- Your objective: In the material below, the lines from the one containing "Target, GTP cyclohydrolase" through the one containing "A model of the" are to be given again exactly, ends included, and no others.

*** Study material ***

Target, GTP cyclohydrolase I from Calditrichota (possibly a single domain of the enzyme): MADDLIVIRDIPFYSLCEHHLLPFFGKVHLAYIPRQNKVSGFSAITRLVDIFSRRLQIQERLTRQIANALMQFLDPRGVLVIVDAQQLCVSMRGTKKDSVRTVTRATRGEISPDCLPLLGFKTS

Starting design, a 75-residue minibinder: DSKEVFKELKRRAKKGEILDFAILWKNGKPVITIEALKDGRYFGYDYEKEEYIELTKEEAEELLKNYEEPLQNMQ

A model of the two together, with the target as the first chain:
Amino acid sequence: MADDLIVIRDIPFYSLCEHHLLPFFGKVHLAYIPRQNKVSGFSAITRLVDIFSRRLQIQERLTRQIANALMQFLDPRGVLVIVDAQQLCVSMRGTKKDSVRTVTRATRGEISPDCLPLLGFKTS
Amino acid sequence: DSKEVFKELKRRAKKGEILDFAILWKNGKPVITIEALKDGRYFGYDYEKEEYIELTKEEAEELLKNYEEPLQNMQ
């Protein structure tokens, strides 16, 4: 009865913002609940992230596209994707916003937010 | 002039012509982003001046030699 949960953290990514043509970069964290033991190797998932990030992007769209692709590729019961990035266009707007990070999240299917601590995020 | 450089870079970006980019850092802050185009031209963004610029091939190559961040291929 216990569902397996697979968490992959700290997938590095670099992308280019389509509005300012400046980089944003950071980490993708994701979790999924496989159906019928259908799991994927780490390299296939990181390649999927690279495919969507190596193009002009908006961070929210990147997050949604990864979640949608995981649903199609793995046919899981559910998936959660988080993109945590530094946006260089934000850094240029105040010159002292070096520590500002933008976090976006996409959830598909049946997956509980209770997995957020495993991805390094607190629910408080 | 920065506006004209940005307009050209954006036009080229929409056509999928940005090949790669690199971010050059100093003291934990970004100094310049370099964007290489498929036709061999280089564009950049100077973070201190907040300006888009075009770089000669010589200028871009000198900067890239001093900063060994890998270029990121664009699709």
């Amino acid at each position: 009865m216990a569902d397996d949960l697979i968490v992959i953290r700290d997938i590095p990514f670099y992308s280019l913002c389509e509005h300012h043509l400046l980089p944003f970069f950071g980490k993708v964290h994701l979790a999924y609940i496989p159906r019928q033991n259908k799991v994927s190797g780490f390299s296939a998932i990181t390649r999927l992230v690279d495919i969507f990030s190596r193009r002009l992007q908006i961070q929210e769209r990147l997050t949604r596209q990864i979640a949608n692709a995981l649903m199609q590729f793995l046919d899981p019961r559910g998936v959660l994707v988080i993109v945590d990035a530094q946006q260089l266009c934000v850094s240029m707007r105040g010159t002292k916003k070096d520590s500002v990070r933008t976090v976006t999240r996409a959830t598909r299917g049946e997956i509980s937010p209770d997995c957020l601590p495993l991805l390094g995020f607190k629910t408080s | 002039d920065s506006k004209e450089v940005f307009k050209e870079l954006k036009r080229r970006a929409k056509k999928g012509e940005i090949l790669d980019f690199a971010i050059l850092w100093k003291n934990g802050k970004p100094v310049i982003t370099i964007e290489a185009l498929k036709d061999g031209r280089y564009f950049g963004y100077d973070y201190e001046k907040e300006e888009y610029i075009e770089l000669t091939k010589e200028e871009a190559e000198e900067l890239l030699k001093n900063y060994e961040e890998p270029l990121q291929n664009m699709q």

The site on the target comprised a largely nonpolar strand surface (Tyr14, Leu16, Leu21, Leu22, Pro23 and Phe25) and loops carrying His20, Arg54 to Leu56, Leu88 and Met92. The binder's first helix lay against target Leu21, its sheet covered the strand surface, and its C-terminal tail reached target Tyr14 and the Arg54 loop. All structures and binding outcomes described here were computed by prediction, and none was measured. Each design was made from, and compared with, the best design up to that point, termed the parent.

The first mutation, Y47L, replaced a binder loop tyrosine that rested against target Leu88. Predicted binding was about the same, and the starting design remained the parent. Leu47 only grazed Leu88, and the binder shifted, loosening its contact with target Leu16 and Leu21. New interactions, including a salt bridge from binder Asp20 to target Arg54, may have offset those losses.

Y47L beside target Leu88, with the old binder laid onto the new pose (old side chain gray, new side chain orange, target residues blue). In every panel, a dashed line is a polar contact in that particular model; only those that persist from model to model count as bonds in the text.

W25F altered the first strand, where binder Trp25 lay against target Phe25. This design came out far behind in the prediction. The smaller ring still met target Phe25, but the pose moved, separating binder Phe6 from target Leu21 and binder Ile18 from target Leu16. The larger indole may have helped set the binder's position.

*** End of Study material ***
*** Study material ***

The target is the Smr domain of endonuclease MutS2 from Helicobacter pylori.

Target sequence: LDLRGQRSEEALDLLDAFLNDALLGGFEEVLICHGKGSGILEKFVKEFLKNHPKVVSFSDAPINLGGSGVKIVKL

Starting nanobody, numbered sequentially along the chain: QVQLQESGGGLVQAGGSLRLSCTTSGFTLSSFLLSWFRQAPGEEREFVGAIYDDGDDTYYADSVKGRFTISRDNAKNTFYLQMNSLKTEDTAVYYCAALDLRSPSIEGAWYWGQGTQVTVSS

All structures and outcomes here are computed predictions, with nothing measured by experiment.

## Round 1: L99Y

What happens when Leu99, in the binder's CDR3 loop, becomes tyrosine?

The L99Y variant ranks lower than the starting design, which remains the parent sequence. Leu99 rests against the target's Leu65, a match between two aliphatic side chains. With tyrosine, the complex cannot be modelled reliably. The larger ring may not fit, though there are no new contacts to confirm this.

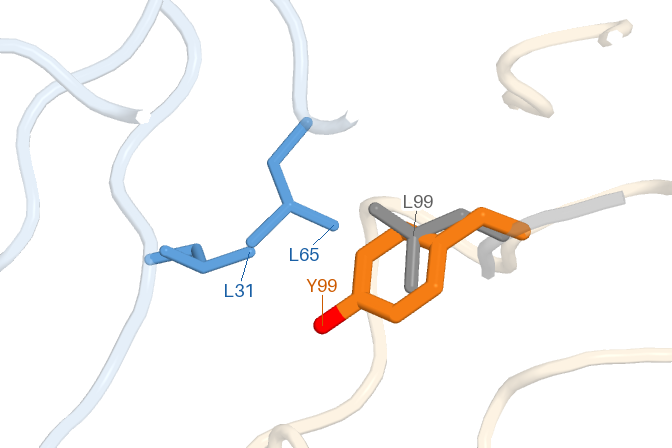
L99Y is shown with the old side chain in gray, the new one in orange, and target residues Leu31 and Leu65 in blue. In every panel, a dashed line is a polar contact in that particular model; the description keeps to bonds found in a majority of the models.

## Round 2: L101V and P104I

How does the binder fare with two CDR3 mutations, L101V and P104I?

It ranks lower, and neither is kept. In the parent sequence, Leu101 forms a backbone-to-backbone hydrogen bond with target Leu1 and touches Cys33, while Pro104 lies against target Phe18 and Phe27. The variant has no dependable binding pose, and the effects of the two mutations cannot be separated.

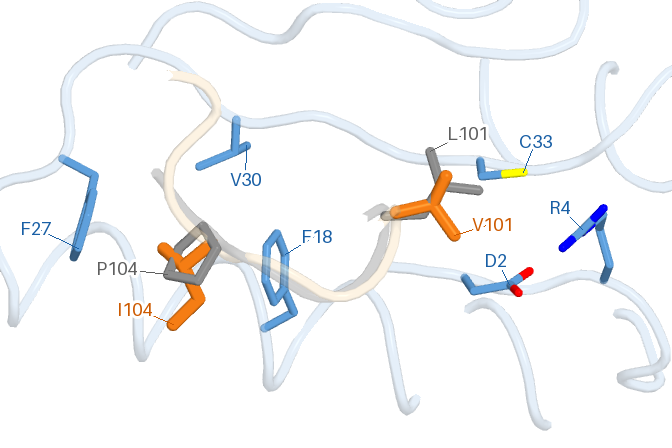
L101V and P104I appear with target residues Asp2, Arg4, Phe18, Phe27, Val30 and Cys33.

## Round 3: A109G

*** End of Study material ***

- Problem solution:
Target, GTP cyclohydrolase I from Calditrichota (possibly a single domain of the enzyme): MADDLIVIRDIPFYSLCEHHLLPFFGKVHLAYIPRQNKVSGFSAITRLVDIFSRRLQIQERLTRQIANALMQFLDPRGVLVIVDAQQLCVSMRGTKKDSVRTVTRATRGEISPDCLPLLGFKTS

Starting design, a 75-residue minibinder: DSKEVFKELKRRAKKGEILDFAILWKNGKPVITIEALKDGRYFGYDYEKEEYIELTKEEAEELLKNYEEPLQNMQ

A model of the two together, with the target as the first chain:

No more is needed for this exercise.